▸ To do
Go through the listing below and work out how many lines hold "beside"; reply with the figure alone.

▸ Material for this task
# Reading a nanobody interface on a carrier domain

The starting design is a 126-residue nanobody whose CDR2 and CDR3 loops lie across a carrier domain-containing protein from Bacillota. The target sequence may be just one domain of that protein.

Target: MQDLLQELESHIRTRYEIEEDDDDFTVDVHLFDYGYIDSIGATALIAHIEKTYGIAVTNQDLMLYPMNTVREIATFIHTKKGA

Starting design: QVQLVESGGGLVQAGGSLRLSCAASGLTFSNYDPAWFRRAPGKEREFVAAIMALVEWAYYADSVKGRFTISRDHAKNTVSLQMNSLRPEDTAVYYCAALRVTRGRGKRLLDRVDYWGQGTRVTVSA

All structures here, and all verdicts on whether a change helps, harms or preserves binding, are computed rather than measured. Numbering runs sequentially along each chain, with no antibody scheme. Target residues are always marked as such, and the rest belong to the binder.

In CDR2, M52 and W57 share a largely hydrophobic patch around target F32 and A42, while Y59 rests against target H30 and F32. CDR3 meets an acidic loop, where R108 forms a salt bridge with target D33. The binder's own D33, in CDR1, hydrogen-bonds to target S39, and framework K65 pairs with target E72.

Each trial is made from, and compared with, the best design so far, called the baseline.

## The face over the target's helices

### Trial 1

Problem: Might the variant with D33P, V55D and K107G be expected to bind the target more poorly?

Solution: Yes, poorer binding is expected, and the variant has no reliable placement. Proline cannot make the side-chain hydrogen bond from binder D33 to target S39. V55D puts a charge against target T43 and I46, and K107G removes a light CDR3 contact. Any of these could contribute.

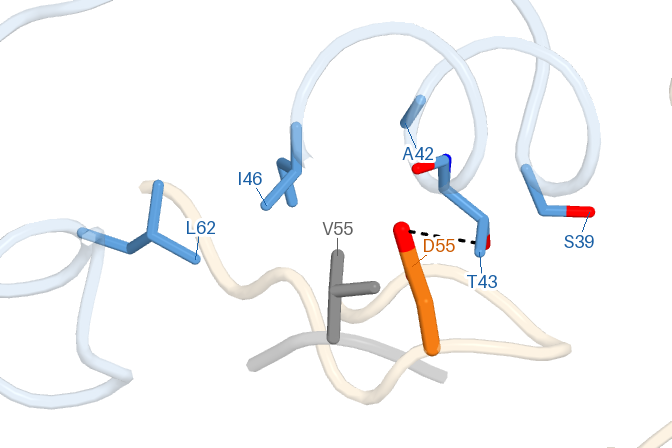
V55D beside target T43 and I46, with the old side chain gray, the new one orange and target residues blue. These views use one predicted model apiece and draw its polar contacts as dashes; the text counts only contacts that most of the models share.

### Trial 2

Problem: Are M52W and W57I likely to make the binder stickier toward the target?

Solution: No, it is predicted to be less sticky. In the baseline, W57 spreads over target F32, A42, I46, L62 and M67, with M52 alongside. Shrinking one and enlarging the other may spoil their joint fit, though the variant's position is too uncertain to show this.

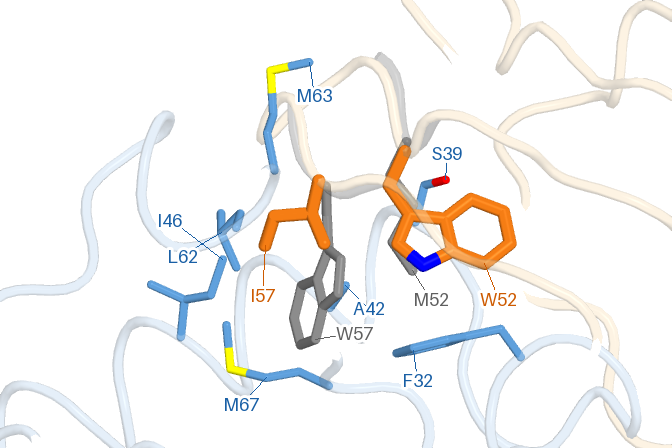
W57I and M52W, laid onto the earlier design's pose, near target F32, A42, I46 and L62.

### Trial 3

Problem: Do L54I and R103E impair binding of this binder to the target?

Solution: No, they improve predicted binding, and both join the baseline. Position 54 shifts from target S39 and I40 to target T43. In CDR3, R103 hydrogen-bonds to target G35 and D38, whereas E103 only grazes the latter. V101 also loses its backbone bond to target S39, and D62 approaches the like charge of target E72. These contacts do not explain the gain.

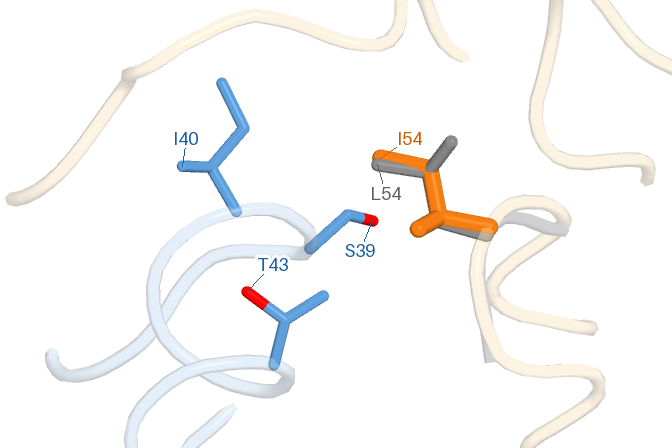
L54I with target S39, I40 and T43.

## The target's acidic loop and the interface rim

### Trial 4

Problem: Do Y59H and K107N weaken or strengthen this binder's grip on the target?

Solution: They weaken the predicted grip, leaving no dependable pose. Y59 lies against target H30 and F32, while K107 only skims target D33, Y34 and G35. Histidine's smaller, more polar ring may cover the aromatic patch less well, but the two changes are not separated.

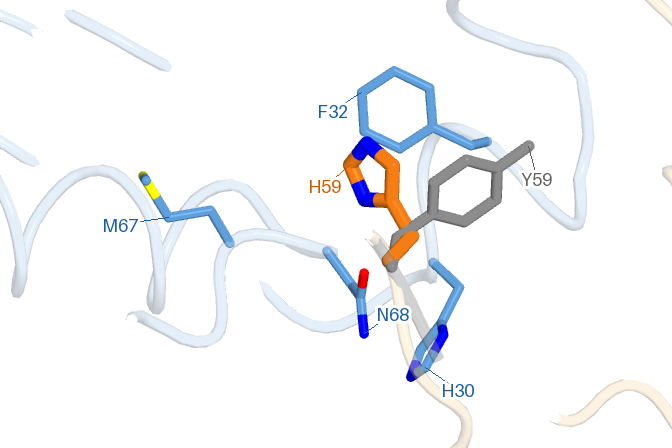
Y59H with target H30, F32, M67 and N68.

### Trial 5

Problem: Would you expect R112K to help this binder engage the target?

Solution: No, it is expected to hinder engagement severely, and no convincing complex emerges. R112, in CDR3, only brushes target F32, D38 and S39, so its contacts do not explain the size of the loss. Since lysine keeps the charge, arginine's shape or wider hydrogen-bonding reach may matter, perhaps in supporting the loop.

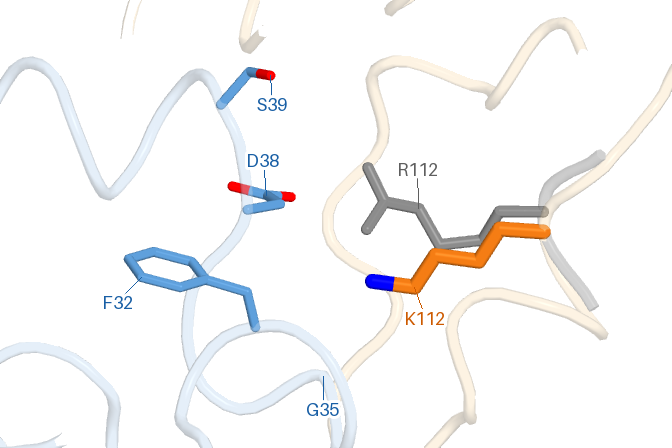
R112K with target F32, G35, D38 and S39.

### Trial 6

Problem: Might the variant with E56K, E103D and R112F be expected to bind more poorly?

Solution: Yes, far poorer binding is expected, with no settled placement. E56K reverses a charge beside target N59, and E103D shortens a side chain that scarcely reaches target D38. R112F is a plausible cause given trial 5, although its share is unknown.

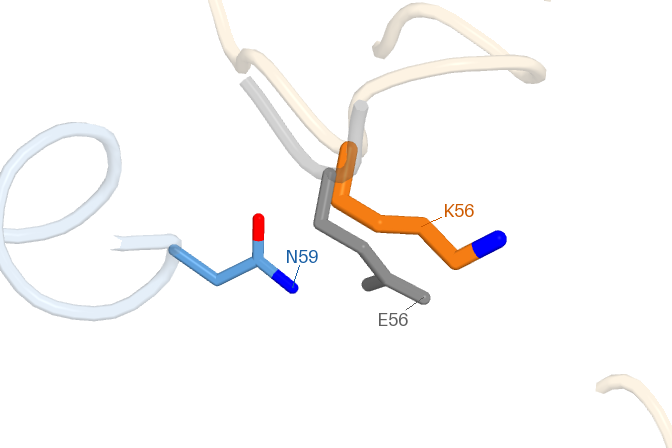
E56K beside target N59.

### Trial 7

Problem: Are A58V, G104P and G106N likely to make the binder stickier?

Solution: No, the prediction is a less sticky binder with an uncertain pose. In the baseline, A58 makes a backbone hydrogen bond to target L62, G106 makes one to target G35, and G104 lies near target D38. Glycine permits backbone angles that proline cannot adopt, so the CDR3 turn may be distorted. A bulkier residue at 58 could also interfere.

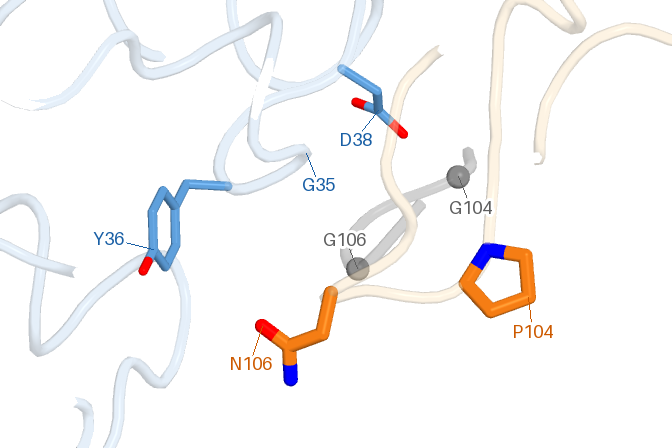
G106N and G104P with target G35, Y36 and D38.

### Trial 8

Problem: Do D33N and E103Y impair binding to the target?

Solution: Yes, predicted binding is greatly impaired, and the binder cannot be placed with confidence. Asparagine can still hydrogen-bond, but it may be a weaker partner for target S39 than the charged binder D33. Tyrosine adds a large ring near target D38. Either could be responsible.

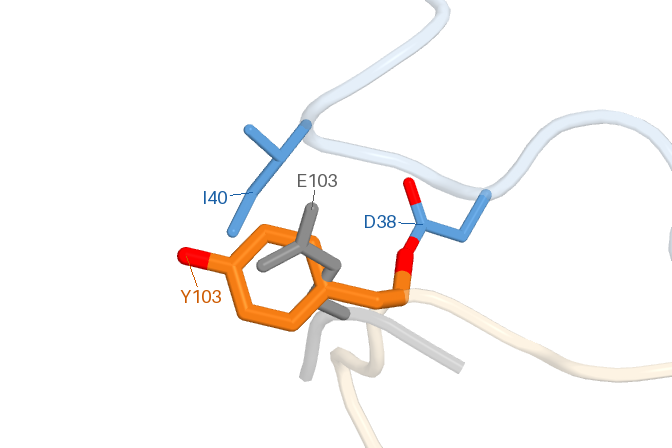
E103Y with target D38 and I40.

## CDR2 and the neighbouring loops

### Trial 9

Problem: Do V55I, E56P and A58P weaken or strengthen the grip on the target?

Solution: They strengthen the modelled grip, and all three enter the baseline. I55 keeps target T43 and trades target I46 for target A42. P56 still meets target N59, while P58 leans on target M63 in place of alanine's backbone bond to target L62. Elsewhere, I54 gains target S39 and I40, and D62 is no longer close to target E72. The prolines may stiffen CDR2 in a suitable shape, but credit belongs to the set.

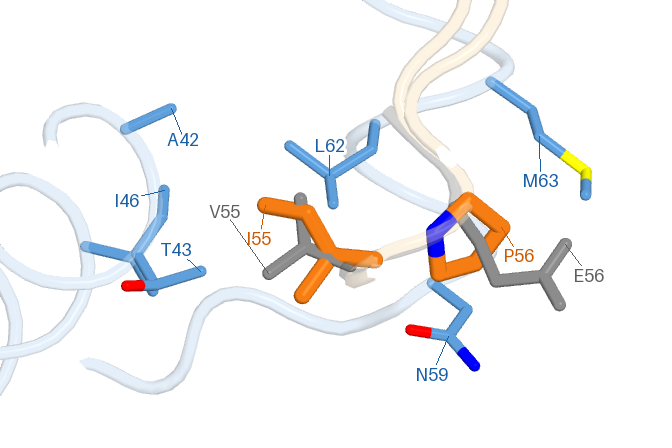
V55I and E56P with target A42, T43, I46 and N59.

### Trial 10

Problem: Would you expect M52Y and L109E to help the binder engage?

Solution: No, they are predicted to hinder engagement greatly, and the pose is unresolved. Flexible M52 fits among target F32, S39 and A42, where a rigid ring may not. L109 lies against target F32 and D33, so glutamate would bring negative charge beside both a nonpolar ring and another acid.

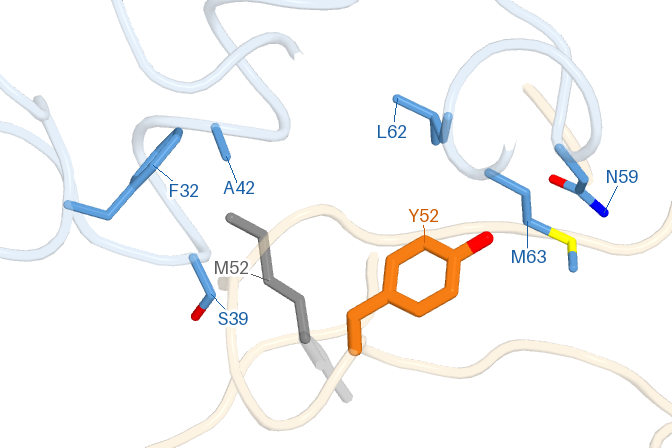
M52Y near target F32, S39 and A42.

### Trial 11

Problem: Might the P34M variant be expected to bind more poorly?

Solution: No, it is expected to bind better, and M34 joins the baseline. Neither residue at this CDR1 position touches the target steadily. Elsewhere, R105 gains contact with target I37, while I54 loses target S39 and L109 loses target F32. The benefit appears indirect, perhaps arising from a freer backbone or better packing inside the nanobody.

▸ Solution to this task
4